È proprio a quel Gran Premio d’Austria che risale, ad oggi, l’ultima vittoria di Andrea Dovizioso. Il ducatista ha iniziato la stagione offrendo una buona continuità di risultati, confermandosi come l’anti Quartararo (che pareva essere il favorito dopo le due vittorie iniziali in altrettante gare), assieme a Viñales. Dopo essere stato leader del campionato, seppur per un breve periodo, il trentaquattrenne forlivese ha progressivamente perso il giusto assetto, faticando oltremodo nelle ultime apparizioni e trovandosi a fare i conti con una Ducati Desmosedici capricciosa nella gestione gomme e difficile da condurre nei tratti più guidati. Tuttavia, tra quelli che occupano le prime posizioni, Dovi è sicuramente l’uomo con più esperienza da mettere in campo, accumulata nelle sfide epiche contro Marquez. Inoltre ha concluso gli ultimi tre campionati da vice campione del mondo e Valencia è circuito a lui gradito, come testimonia la vittoria nel 2018: tutti indizi che permettono di rispondere al perché il nostro portacolori potrà giocarsi il mondiale. Senza un sedile per la prossima stagione (Ducati infatti non ha rinnovato il contratto; si parla però del suo possibile avvento in Yamaha nel 2021 come collaudatore), Dovizioso vorrà sfruttare al massimo quella che potrebbe essere l’ultima chance della carriera per mettere in bacheca il titolo di campione del mondo.
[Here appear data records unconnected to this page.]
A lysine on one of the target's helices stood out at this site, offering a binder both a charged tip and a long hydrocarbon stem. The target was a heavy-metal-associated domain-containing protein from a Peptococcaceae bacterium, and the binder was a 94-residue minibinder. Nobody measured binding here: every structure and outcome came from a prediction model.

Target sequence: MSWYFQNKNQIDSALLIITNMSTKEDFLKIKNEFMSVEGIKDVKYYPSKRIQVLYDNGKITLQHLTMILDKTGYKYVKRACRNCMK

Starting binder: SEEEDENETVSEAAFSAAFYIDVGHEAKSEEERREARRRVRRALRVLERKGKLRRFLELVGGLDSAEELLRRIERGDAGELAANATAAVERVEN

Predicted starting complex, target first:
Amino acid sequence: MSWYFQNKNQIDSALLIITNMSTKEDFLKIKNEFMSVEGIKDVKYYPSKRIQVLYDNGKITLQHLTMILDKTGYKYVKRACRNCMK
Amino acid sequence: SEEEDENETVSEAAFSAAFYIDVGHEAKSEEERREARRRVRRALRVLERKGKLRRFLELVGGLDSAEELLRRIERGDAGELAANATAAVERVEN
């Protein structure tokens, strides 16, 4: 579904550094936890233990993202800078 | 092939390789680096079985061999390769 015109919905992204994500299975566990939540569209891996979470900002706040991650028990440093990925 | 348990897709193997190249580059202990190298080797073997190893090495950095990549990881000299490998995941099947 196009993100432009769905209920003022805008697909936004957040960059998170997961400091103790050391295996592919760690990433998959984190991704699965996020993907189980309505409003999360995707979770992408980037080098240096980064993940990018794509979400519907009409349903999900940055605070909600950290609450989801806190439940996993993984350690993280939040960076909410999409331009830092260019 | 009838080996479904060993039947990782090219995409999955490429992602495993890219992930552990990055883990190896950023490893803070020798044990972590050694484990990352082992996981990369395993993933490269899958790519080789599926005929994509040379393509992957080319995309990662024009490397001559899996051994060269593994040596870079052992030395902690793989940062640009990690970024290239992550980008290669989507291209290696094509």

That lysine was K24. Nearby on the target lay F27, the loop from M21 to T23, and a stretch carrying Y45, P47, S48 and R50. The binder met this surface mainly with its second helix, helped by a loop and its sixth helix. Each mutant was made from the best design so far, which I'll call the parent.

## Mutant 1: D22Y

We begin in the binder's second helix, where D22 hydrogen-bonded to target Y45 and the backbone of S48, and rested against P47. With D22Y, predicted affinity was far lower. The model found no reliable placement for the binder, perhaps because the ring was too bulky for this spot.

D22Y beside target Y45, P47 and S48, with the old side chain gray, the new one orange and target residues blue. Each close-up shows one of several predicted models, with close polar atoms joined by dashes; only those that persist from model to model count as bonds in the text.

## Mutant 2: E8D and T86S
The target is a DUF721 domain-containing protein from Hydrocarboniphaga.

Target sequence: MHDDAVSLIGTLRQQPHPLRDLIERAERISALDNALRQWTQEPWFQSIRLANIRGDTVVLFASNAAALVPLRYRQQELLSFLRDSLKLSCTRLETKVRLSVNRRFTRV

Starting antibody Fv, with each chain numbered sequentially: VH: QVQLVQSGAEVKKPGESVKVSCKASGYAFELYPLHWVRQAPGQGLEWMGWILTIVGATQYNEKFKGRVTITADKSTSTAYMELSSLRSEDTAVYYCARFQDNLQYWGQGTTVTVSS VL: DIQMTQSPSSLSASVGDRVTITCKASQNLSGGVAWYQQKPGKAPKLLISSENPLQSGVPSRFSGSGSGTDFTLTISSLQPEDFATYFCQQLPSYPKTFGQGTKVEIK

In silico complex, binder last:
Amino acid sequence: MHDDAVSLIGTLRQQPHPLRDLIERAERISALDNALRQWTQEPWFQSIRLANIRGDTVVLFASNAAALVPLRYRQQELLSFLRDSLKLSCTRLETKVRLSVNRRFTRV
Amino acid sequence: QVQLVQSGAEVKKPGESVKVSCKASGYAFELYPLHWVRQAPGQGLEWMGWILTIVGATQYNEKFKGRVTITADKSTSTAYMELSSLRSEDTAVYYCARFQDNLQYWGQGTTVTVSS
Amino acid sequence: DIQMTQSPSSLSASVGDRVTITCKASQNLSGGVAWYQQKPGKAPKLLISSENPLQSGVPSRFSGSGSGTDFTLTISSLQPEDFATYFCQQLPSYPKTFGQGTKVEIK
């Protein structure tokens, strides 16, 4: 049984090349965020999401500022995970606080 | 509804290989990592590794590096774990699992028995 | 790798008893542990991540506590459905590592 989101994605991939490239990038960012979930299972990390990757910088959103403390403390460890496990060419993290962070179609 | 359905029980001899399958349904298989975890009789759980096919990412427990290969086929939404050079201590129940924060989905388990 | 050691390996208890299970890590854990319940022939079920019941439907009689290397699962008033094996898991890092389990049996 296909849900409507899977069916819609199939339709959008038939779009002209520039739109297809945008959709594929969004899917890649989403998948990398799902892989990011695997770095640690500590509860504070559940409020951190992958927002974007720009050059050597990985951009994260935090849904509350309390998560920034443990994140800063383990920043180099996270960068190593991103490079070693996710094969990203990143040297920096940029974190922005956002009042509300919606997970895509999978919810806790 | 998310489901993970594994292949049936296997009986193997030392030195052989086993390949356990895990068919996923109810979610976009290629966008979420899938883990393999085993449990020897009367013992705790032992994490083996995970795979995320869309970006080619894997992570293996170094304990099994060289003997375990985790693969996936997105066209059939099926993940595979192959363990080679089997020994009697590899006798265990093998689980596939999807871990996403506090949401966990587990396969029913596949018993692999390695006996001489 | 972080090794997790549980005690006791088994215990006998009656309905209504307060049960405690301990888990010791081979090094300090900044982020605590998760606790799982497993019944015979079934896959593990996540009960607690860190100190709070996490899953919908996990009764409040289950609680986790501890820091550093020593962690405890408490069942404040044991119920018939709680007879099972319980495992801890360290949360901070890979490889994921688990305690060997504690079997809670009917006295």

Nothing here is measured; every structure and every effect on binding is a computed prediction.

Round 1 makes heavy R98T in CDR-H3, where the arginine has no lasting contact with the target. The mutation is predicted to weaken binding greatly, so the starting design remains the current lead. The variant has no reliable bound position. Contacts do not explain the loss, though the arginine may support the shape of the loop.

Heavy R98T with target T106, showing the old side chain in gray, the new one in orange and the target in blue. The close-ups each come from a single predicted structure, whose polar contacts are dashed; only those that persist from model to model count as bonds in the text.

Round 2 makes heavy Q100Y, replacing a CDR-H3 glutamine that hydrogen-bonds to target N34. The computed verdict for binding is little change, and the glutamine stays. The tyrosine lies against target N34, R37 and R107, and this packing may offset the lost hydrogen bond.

I bookmakers, tuttavia, danno come candidato numero uno alla vittoria finale, vista la costanza di rendimento, Joan Mir (5 podi nelle ultime 6 gare, ma mai sul gradino più alto in carriera) e in seconda battuta il transalpino di origini siciliane Quartararo (3 successi finora nel 2020, nessuno come lui in stagione). Nonostante i pronostici, Morbidelli e Dovizioso ci proveranno fino alla fine. L’occasione è troppo ghiotta per farsela sfuggire. Si prospetta un finale da urlo, un arrivo in volata fino a Portimao, alla prima edizione in MotoGP, gara che potrebbe risultare, per questo motivo, la più equilibrata del calendario nel momento clou della stagione. Vietato mollare: ora come non mai vale il motto del “Chi osa vince”.